Я полагал, что если прочитаю то, что он пишет, то смогу понять в нем многое, если не все, но добраться до его сочинения было крайне трудно — чтобы не сказать: невозможно. Он не любил, когда я находился рядом во время его писаний, и всегда отсылал меня куда-нибудь или что-то поручал делать. Если он сам уходил, а я оставался то он непременно брал написанное с собой. Такое его поведение сделало мое любопытство особенно сильным, но я так и не смог тогда удовлетворить его.
Прошло еще время, мне минуло семнадцать лет. Я уже не был тем наивным мальчиком, который уехал неизвестно с кем и неизвестно куда Гай перестал быть для меня просто хозяином — я чувствовал в себе мужскую силу, а знания, которые я получил, читая литературные произведения, придавали мне уверенности в себе и порождали чувство собственного достоинства. Нет, я не перестал уважать Гая и подчинялся ему практически беспрекословно, но все же наши отношения стали другими. Он и сам уже не относился ко мне, как к мальчику, и в его приказаниях и наставлениях была та мера осторожности, которая указывала на то, что он учитывает и мой возраст, и мое ощущение самого себя.
Как-то он сказал мне:
— Послушай, Никифор, может быть, тебе лучше вернуться в родительский дом? Ты уже далеко не мальчик, скоро станешь настоящим мужчиной, ты достаточно хорошо образован и найдешь себе лучшее применение, чем без конца путешествовать со мной. Я вижу, что тебе скучно, что наша жизнь и я сам надоели тебе. Скажи прямо, не нужно стесняться. Я дам тебе денег, на первое время тебе вполне хватит, а там… Скажи, что ты думаешь об этом?

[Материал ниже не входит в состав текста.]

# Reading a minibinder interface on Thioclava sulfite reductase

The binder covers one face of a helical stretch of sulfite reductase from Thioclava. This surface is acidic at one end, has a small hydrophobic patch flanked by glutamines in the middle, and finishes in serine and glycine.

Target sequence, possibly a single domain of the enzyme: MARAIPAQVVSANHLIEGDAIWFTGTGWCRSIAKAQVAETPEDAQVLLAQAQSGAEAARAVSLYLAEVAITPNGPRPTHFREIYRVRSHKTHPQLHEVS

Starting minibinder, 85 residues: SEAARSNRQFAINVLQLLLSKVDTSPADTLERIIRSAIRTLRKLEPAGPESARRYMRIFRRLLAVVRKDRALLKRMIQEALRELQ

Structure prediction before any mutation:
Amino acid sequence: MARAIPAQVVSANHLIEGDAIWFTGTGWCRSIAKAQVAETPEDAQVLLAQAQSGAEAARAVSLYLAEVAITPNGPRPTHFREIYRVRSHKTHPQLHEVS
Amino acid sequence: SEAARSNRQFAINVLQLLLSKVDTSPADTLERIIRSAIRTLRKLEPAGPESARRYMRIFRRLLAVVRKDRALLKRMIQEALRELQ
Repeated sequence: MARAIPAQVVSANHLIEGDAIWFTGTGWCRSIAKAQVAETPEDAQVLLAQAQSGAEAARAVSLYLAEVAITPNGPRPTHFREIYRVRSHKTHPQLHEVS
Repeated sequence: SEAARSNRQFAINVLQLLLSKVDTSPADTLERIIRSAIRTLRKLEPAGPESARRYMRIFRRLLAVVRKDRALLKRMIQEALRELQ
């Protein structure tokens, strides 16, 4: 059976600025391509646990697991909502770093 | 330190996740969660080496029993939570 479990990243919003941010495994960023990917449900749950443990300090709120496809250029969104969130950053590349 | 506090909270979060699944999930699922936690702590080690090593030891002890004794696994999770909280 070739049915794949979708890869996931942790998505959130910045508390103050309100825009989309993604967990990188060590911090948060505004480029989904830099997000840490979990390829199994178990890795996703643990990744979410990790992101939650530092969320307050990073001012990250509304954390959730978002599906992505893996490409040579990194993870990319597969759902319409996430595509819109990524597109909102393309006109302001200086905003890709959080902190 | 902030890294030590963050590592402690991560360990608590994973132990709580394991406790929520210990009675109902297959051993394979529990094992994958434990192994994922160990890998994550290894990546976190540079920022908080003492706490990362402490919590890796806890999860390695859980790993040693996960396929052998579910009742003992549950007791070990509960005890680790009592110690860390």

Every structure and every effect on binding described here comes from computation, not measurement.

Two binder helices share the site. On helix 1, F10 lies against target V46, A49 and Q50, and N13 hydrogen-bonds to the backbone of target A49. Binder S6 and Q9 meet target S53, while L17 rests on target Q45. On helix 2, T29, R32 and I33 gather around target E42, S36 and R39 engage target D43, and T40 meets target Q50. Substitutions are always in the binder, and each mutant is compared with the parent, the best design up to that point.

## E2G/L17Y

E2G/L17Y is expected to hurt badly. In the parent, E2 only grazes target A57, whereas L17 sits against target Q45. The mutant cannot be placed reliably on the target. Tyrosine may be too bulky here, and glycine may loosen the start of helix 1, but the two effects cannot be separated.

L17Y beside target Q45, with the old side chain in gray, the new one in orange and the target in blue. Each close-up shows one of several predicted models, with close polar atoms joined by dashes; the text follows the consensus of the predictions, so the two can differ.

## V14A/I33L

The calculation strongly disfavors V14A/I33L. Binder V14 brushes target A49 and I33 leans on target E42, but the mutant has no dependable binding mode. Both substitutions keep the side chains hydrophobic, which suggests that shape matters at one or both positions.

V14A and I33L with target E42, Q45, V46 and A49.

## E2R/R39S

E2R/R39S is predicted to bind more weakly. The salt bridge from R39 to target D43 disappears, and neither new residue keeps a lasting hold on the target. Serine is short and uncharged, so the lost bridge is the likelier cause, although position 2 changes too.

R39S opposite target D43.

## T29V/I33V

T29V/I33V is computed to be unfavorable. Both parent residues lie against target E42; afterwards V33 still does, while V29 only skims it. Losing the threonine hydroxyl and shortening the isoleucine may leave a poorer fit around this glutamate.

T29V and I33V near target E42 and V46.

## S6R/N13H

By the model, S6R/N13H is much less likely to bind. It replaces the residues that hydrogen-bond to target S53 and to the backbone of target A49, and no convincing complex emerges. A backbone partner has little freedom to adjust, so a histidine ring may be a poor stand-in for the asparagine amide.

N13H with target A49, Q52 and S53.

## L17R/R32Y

Я ответил не сразу. Он угадал — я в самом деле часто думал о том, чтобы покинуть Гая и жить самому (признаюсь со стыдом, что о родительском доме и своих родных я не думал вовсе, будто их и не было никогда у меня). Мне в самом деле несколько наскучила такая жизнь, моя молодость требовала развлечений, любви и всего того, чем тешится несовершенная человеческая натура. Мне представлялось, что, когда я стану свободен от Гая, у меня начнется другая, замечательная и интересная жизнь.
Но так я думал, пока молчал Гай. Но лишь только он сказал о том, о чем я думал сам, как я испугался: как же я буду без него? Все-таки за эти годы нашего бесконечного путешествия я повидал довольно много, и жизнь людей вообще не представлялась мне легкой. Эта наша с Гаем жизнь, несмотря на постоянные переезды, была более или менее беззаботной: нам не нужно было думать о заработке, у нас всегда были деньги. Мы не знали, что такое изнуряющий каждодневный труд и думы о завтрашнем дне. Несмотря на свою молодость, я все это достаточно хорошо понимал.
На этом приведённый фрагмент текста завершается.